» **WHAT YOU ARE ASKED TO DO**
Taking each line of the material below in turn, count those containing the string "antibody". Provide the number alone.
-------- EXERCISE INPUT
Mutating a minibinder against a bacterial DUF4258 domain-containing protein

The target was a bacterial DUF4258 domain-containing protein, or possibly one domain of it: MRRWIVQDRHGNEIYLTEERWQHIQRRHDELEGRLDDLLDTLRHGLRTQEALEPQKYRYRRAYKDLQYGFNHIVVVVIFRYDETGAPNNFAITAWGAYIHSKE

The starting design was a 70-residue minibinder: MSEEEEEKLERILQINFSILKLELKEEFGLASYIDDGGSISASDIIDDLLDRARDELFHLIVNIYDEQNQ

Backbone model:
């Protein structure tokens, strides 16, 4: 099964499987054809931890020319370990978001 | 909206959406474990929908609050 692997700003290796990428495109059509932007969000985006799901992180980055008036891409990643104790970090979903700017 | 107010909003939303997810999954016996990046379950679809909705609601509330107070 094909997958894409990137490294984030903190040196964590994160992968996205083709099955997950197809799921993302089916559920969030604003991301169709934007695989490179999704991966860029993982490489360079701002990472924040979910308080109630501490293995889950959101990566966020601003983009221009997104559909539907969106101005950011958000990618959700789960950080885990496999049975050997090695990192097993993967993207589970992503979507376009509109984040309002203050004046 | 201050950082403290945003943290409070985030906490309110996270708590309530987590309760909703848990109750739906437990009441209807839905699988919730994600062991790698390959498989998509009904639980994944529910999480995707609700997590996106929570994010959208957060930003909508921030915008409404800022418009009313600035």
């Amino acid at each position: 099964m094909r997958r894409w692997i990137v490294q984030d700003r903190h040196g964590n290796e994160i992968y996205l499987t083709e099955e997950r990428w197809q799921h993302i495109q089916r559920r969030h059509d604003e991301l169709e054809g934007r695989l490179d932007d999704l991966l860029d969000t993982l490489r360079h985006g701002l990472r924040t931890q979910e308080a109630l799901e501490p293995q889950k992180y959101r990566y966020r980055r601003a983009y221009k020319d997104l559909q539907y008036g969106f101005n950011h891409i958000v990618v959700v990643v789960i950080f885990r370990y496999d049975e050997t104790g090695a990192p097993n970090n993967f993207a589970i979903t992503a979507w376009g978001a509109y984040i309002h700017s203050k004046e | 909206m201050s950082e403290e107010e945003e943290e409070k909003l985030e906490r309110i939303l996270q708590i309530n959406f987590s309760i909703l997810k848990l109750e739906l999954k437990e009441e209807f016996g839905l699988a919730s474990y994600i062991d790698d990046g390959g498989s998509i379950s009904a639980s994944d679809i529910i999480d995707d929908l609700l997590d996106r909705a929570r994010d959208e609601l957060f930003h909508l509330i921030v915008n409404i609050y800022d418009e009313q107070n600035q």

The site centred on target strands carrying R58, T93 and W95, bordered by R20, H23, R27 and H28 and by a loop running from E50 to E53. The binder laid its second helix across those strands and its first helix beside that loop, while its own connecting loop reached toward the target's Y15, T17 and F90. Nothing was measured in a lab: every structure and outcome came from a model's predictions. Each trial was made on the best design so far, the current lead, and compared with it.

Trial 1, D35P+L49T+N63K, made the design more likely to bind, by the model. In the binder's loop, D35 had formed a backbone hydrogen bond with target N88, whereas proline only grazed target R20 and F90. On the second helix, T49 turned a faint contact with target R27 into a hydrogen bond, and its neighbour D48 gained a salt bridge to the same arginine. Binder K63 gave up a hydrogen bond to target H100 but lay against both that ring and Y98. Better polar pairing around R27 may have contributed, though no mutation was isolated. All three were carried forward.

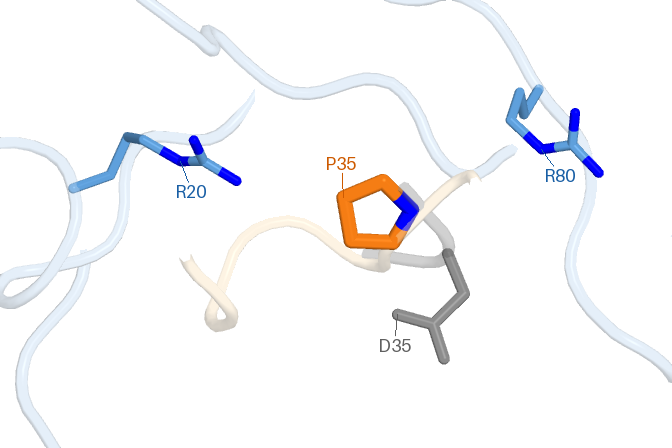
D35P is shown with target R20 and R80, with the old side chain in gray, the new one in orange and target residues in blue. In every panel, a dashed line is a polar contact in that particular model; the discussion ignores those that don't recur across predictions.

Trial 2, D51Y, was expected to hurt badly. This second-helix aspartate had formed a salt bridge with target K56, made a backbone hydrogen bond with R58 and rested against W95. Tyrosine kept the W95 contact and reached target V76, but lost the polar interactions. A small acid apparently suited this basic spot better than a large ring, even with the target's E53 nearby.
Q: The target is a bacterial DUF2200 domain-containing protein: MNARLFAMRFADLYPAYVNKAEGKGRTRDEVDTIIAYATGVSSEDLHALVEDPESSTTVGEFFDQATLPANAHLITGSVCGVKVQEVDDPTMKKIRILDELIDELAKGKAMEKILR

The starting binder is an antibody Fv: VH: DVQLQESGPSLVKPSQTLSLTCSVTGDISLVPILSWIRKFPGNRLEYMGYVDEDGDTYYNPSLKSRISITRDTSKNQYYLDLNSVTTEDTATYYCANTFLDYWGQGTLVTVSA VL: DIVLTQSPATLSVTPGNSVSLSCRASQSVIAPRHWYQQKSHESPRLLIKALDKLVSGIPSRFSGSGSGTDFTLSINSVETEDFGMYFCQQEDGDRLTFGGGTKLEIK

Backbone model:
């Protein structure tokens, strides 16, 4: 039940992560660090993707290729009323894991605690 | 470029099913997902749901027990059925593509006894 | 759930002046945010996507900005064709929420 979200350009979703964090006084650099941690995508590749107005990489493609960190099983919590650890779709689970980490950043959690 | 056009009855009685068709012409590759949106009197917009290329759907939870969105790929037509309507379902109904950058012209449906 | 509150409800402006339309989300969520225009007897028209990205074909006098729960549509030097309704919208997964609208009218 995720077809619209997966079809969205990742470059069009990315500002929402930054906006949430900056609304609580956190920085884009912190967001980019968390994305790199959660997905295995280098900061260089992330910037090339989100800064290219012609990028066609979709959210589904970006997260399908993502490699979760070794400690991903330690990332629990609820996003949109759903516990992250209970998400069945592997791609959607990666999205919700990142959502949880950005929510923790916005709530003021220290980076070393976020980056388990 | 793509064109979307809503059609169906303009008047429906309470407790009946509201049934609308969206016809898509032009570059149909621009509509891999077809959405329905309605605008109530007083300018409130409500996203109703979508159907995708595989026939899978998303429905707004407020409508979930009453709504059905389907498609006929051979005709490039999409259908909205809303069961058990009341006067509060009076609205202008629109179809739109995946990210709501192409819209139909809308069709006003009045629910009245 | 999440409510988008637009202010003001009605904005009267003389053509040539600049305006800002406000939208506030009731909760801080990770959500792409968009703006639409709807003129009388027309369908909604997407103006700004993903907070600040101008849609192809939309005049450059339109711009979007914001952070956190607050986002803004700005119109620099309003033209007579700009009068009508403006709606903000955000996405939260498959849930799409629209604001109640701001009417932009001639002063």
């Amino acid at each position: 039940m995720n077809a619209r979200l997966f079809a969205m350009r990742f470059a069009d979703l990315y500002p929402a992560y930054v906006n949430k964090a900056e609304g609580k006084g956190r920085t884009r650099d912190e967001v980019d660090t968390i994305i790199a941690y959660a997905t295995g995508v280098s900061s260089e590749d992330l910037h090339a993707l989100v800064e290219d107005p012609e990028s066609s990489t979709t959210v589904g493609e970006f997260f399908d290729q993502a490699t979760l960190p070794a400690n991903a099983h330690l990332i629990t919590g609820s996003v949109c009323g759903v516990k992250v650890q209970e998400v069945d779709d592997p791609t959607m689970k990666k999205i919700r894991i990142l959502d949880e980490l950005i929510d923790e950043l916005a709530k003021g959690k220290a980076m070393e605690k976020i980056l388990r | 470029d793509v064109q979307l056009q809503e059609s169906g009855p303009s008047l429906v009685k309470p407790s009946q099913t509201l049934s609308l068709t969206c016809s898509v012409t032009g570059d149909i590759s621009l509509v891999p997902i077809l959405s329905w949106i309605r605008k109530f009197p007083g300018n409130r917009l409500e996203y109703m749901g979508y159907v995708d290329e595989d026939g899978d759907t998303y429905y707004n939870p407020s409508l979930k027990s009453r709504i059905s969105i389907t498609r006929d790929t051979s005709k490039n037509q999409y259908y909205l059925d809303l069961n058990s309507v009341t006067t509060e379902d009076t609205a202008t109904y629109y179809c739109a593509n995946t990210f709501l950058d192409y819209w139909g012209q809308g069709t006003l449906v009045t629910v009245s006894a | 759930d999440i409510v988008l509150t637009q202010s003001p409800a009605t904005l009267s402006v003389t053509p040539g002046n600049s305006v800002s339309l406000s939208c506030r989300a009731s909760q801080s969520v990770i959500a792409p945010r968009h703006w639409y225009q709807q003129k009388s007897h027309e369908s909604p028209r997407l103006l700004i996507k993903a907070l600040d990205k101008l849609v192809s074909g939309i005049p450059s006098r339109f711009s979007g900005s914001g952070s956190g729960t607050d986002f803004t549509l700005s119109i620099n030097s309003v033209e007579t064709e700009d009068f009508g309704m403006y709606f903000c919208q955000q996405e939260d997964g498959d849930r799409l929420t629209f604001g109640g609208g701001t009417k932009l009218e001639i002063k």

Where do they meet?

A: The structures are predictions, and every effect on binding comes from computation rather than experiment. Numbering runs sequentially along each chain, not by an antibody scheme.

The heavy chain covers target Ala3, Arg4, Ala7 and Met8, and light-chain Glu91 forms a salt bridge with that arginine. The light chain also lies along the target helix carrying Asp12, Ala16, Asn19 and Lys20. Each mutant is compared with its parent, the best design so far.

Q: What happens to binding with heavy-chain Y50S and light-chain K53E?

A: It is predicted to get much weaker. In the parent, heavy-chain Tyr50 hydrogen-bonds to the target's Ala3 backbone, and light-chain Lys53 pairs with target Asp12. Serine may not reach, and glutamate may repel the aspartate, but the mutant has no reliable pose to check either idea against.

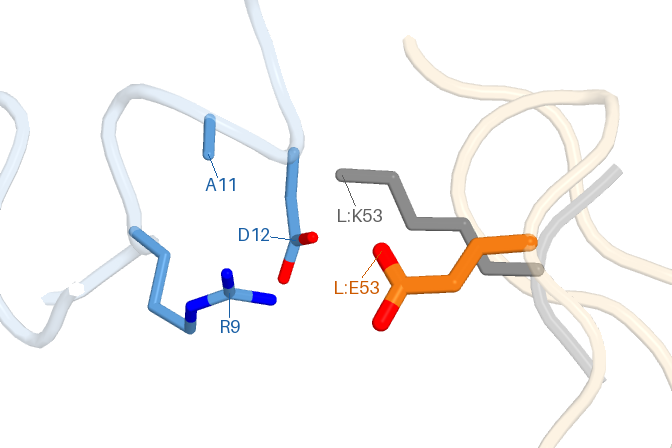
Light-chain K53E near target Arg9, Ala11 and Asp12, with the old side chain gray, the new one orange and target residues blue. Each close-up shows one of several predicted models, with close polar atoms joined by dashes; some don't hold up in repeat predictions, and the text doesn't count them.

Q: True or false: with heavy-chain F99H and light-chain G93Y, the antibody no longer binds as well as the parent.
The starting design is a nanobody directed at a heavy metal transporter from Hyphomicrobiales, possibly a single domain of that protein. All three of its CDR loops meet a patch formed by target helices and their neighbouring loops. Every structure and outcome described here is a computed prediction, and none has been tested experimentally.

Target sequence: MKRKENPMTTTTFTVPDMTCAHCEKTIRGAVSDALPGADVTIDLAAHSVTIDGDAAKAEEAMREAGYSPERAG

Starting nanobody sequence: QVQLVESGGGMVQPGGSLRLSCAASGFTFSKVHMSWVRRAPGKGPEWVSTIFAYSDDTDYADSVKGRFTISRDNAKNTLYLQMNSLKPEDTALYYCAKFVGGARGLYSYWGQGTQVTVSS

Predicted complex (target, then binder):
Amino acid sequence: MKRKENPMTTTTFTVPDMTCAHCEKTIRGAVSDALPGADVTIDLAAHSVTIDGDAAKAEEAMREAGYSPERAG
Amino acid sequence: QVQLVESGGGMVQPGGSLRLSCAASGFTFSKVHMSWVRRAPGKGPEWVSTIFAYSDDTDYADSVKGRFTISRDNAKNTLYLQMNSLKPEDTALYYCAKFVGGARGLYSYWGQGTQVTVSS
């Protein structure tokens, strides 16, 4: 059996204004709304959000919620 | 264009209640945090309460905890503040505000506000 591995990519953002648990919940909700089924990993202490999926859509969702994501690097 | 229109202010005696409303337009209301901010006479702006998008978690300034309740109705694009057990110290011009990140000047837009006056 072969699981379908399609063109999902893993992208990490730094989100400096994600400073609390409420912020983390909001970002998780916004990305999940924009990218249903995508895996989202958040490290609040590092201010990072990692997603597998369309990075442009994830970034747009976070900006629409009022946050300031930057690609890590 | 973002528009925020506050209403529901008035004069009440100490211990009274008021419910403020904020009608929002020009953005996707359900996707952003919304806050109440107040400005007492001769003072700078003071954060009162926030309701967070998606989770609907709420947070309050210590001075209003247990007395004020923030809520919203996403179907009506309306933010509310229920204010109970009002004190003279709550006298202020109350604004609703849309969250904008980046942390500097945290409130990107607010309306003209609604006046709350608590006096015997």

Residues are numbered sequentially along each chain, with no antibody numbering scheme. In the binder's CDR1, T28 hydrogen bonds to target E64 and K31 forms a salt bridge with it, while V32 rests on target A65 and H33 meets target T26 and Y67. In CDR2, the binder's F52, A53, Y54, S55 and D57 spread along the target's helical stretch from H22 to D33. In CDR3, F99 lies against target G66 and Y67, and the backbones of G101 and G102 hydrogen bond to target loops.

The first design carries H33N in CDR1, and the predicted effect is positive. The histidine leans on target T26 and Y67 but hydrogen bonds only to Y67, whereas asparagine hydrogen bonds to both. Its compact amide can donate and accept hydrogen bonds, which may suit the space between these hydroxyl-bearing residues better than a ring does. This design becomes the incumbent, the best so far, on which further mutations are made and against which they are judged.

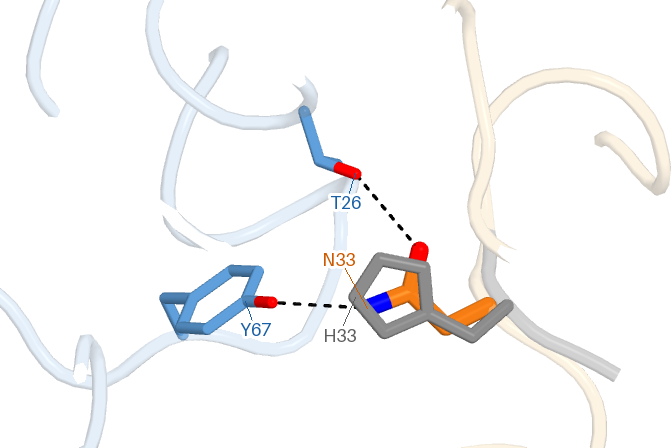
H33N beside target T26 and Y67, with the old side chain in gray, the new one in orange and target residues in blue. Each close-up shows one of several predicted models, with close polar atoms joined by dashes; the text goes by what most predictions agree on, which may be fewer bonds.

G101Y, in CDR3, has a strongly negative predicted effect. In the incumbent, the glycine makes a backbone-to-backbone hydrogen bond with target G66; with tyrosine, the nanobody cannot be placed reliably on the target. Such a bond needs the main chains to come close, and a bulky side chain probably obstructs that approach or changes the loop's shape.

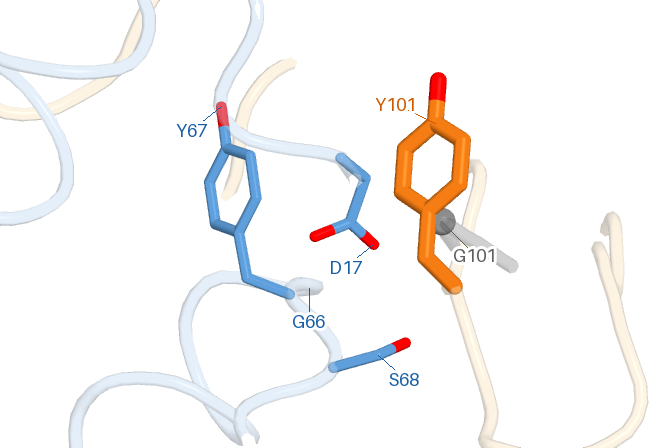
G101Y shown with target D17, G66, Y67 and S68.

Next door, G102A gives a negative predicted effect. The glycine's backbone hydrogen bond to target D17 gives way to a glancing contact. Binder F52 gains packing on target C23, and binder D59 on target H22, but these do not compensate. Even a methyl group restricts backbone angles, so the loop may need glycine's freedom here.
----------------
» **YOUR SOLUTION**
4